━━ SUPPLIED RECORDS ━━

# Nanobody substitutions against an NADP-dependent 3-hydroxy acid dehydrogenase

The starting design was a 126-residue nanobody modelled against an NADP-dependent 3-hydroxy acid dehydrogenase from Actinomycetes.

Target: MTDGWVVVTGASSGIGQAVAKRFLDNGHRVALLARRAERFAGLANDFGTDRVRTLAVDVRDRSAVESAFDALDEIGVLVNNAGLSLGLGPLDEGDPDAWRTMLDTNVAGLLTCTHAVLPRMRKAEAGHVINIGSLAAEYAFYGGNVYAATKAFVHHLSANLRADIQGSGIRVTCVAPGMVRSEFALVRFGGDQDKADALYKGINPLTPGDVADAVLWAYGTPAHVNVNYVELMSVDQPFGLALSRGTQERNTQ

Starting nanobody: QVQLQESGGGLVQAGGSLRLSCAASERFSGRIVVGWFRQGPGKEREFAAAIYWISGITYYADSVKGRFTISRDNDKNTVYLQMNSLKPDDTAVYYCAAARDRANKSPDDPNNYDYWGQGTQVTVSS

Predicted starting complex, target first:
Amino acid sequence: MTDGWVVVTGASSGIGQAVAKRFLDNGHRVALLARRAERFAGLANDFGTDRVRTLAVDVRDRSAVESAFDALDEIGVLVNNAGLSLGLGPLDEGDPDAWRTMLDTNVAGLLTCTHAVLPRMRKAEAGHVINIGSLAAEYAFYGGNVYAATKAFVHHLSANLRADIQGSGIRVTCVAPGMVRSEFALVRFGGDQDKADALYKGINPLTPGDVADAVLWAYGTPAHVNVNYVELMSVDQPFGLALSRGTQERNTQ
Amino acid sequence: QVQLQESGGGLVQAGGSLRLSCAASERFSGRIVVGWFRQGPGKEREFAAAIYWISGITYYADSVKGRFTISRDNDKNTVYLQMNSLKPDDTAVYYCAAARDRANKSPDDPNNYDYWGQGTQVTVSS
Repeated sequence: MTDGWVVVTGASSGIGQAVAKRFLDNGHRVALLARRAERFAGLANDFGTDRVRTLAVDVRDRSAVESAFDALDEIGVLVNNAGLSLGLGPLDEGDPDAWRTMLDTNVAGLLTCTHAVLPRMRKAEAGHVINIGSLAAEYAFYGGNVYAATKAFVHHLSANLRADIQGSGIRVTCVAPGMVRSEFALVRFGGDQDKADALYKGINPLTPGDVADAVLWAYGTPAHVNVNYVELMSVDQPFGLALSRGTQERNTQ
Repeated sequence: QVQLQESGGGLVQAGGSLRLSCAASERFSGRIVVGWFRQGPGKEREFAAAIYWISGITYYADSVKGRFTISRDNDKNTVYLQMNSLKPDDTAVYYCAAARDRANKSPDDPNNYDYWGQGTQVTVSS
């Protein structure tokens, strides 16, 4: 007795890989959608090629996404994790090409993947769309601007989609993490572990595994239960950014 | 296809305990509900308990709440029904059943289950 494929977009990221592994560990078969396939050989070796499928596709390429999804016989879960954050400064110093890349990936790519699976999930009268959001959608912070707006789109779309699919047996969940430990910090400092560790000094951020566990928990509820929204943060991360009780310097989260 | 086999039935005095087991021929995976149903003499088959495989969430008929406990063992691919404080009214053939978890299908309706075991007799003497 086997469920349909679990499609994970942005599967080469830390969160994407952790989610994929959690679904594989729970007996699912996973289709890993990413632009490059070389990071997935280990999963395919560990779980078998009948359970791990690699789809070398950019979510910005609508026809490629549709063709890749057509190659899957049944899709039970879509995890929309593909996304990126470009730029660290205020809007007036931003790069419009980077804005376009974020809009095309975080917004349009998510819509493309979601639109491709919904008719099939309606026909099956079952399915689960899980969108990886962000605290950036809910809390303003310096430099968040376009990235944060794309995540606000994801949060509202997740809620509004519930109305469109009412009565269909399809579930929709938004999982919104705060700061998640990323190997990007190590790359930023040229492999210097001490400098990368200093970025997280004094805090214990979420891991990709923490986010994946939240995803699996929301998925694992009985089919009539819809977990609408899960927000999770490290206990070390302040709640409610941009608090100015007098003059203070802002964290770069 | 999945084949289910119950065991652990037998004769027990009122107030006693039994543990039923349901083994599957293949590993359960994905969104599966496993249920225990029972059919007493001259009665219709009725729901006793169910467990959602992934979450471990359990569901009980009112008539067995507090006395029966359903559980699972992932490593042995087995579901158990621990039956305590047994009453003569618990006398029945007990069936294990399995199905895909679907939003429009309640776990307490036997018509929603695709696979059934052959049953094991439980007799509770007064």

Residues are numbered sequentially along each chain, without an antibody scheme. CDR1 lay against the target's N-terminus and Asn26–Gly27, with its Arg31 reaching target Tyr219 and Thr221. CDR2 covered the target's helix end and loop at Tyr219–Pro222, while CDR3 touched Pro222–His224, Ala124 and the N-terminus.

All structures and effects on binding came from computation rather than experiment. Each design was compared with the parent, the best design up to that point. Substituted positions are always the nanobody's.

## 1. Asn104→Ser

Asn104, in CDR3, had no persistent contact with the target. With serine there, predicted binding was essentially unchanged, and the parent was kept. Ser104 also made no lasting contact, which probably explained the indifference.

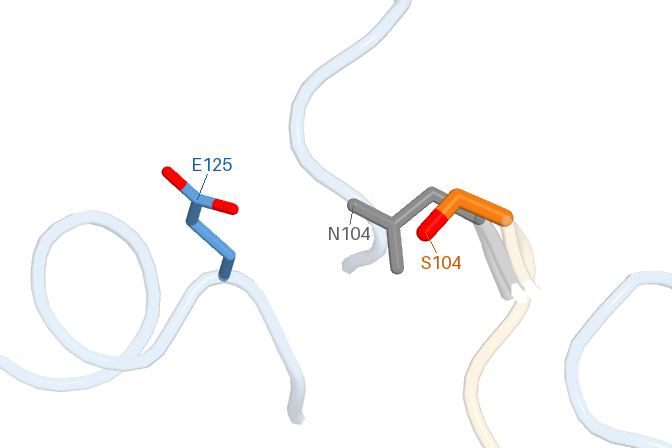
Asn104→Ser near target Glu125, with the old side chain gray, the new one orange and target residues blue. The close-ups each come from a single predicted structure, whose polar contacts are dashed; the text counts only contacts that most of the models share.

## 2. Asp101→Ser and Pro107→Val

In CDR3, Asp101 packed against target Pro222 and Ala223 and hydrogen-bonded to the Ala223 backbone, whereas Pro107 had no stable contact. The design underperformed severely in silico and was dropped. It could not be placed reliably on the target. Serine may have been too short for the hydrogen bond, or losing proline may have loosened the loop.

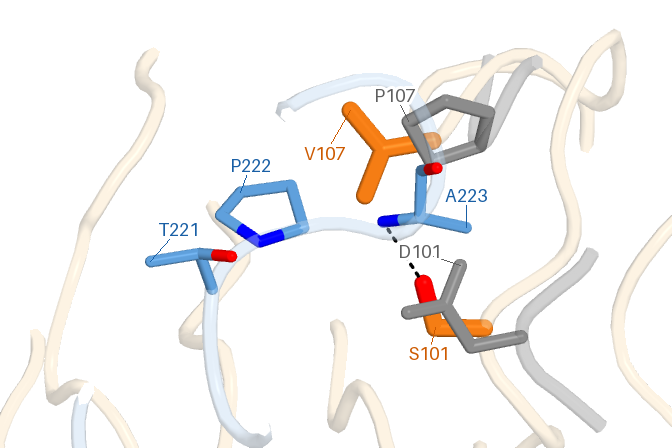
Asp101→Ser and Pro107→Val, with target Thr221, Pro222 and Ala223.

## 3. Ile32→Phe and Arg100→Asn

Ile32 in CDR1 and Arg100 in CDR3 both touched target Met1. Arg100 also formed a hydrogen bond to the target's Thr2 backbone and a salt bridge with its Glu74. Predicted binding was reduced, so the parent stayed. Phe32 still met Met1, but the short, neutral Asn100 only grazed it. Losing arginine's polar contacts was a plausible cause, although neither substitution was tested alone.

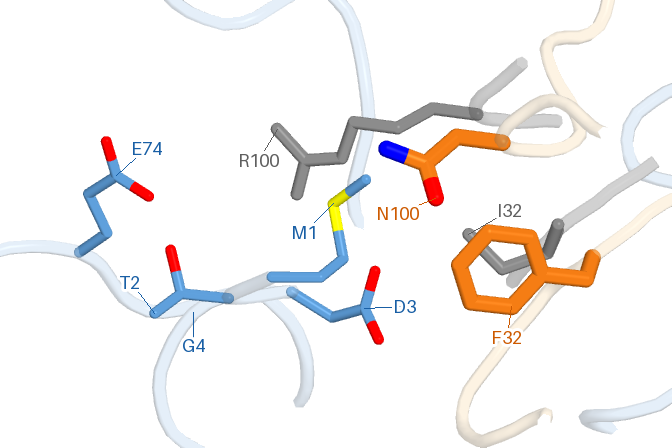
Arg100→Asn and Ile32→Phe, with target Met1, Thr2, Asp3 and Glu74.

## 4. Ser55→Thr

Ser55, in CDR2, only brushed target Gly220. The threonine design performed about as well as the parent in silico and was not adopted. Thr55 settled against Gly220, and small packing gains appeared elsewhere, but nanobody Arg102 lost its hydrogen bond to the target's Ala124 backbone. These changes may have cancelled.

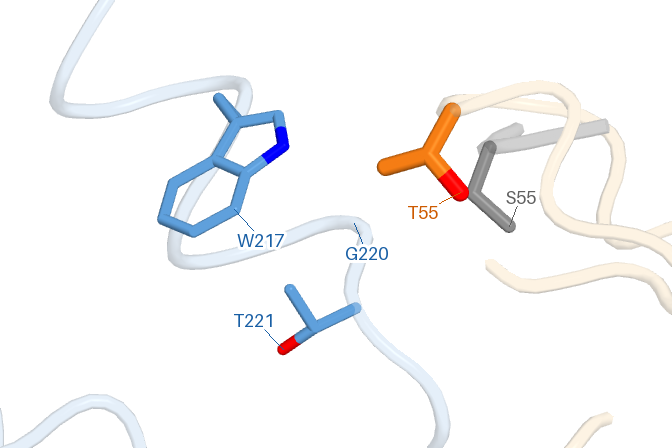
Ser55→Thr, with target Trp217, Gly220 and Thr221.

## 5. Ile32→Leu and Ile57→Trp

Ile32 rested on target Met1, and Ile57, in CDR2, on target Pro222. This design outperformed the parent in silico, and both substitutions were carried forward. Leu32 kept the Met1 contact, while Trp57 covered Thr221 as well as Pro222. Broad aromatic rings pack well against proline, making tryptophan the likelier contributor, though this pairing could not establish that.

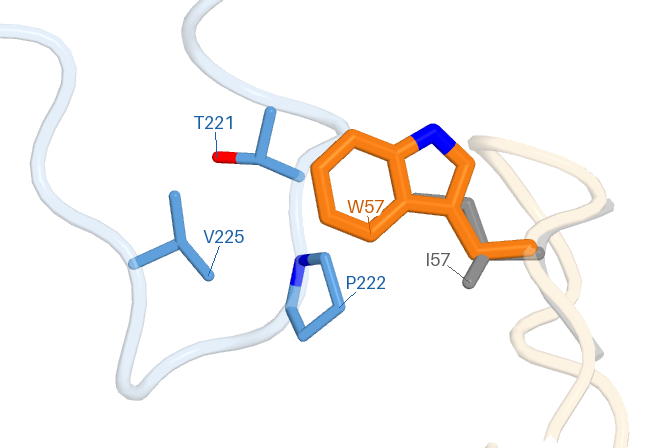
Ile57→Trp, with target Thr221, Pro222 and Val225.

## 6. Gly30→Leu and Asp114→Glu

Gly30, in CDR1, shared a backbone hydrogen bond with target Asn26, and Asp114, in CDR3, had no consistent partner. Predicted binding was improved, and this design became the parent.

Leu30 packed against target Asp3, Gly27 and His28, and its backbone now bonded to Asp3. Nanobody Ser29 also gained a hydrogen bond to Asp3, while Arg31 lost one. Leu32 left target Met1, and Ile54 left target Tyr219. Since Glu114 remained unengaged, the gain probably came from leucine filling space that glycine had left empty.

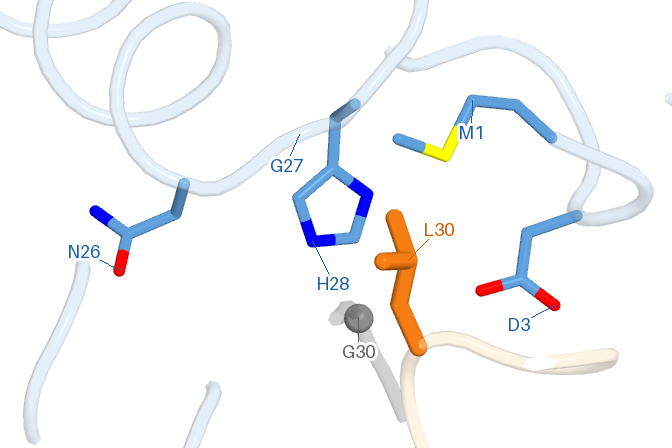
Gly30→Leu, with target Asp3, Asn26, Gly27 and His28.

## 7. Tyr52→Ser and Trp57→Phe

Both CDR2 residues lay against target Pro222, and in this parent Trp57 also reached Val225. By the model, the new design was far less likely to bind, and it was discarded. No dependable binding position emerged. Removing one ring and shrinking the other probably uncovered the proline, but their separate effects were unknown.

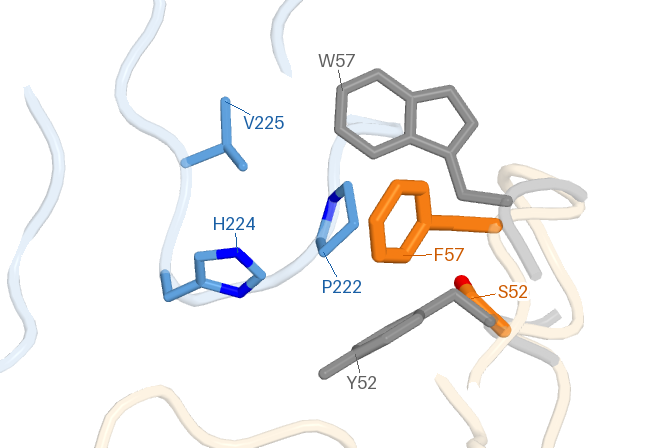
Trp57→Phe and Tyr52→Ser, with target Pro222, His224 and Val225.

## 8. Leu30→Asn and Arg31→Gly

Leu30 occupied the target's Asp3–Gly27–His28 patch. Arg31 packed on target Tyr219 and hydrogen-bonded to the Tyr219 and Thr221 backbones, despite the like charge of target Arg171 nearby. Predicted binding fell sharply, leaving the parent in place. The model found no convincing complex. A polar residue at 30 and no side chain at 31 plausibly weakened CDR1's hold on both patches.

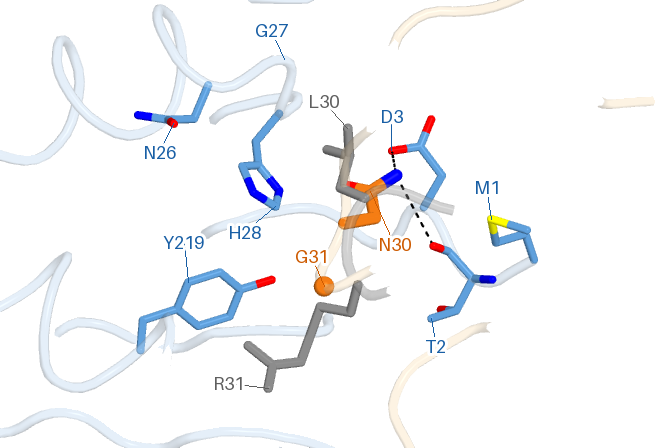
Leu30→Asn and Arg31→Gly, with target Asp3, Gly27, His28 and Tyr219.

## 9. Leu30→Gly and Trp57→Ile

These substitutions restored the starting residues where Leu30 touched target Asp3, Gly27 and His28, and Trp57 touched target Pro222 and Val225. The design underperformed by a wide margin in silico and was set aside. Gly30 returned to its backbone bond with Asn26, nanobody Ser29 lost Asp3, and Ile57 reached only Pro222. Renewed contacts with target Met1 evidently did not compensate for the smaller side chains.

━━━

WORK REQUIRED:
Looking through the data above, copy out each line in which the string "hydroxy" occurs.

EXERCISE ANSWER:
# Nanobody substitutions against an NADP-dependent 3-hydroxy acid dehydrogenase
The starting design was a 126-residue nanobody modelled against an NADP-dependent 3-hydroxy acid dehydrogenase from Actinomycetes.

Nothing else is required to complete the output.